The Sabbath rest is ancient. God himself rested on the seventh day, just after he created the world in six days. When God gave his law to his people the command to rest on the seventh day made the top ten. God knew that working without rest would damage his creatures. So he built it in — rest every night and the seventh day. It provided time for his people to worship and to meditate on his word.
Yet for Christians the day they worship — and rest — is a matter of freedom. It belongs to the civil law, the law for the nation of Israel. It is not a part of the moral law, the law for all people. We know this because Jesus called himself “the Lord of the Sabbath” and St. Paul describes that freedom in Romans and Colossians. Still the church chose from the beginning to rest every Sunday, the first day of the week, to remember the Resurrection of Jesus.

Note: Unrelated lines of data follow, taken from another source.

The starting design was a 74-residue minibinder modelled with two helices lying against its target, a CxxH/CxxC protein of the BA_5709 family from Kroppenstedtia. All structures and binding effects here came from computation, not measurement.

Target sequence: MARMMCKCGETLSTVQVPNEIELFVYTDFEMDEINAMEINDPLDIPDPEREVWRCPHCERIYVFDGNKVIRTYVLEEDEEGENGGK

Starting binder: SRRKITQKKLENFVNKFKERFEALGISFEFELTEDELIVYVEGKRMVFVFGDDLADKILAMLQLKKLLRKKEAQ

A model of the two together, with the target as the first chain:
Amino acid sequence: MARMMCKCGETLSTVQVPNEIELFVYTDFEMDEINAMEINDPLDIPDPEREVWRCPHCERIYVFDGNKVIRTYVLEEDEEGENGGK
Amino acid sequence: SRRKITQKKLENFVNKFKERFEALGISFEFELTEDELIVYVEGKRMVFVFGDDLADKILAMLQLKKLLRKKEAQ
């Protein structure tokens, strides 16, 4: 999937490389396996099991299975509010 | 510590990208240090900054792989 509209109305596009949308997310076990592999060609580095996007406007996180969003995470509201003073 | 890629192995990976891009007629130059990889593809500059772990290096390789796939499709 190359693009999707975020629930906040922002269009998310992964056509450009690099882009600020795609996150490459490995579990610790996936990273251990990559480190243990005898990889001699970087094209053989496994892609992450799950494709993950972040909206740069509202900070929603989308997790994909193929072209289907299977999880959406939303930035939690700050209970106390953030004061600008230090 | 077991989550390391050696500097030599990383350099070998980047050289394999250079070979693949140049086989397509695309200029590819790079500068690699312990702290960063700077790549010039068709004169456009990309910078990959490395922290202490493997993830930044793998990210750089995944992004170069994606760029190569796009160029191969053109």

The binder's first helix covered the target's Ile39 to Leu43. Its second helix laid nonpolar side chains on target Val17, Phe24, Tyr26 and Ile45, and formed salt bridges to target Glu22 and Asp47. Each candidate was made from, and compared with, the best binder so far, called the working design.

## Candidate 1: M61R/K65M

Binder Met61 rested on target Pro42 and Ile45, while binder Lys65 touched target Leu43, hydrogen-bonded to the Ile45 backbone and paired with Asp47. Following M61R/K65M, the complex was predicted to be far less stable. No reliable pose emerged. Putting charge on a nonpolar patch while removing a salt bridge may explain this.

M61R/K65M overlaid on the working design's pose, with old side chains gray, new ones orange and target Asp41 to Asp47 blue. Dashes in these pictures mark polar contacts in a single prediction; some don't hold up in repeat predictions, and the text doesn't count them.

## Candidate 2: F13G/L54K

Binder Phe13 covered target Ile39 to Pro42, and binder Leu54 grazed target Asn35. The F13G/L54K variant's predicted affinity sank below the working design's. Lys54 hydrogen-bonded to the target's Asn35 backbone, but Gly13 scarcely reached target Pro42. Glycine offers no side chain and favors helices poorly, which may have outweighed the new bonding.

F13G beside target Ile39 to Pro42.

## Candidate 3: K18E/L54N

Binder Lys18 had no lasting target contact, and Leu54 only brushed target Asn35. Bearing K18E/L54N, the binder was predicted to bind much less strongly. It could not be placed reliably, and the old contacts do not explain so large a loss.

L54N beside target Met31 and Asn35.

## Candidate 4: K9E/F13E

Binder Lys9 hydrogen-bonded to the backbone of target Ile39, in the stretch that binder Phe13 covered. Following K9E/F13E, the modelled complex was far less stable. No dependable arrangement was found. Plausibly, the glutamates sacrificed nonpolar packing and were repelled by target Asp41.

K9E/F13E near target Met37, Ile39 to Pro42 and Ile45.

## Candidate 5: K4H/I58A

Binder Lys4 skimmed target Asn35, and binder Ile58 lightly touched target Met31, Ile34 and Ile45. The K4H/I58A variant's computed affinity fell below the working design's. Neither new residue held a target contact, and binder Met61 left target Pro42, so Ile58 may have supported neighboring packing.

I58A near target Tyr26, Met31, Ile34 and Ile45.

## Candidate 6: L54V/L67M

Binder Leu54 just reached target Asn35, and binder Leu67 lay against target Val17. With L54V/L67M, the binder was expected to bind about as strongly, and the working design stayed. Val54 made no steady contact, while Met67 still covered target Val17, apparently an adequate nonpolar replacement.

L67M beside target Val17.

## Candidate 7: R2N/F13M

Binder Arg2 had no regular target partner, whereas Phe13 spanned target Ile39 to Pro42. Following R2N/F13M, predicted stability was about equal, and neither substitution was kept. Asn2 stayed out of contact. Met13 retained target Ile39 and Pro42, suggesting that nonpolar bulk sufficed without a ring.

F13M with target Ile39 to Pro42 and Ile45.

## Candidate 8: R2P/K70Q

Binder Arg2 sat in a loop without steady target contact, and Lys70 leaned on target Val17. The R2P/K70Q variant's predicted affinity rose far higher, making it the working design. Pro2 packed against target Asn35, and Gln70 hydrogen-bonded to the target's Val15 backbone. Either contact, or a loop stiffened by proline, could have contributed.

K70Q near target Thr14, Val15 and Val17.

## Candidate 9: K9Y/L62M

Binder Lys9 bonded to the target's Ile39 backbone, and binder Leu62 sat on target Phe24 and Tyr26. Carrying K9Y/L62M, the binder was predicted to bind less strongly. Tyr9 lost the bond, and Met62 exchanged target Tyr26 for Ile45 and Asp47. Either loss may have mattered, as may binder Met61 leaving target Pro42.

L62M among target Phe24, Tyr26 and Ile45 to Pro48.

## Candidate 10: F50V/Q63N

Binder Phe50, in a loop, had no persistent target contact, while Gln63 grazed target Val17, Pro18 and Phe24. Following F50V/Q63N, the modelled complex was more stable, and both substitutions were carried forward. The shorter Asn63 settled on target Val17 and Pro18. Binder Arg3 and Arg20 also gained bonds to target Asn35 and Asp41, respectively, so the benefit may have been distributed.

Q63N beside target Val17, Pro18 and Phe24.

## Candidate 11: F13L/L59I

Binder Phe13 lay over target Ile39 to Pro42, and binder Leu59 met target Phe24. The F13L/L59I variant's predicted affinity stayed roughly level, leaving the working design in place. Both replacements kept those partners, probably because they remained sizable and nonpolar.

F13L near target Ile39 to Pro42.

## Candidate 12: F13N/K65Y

While Christians should worship God every and any day, resting on Sunday brings with it the opportunity to hear God’s word preached, to receive his gifts of baptism and the Lord’s Supper, to meet with each other and pray for each other and to study the Word of God. It not so much that we have to go to church than that we get to go to church. At many times and in many places that freedom does not exist.
So we honor Sundays and Holy Days. We use the opportunity to receive the forgiveness of sins and bread for our daily lives. We rejoice to honor our Lord Jesus, who died for us, rested in the tomb three days and rose again, so that we might rest with him forever.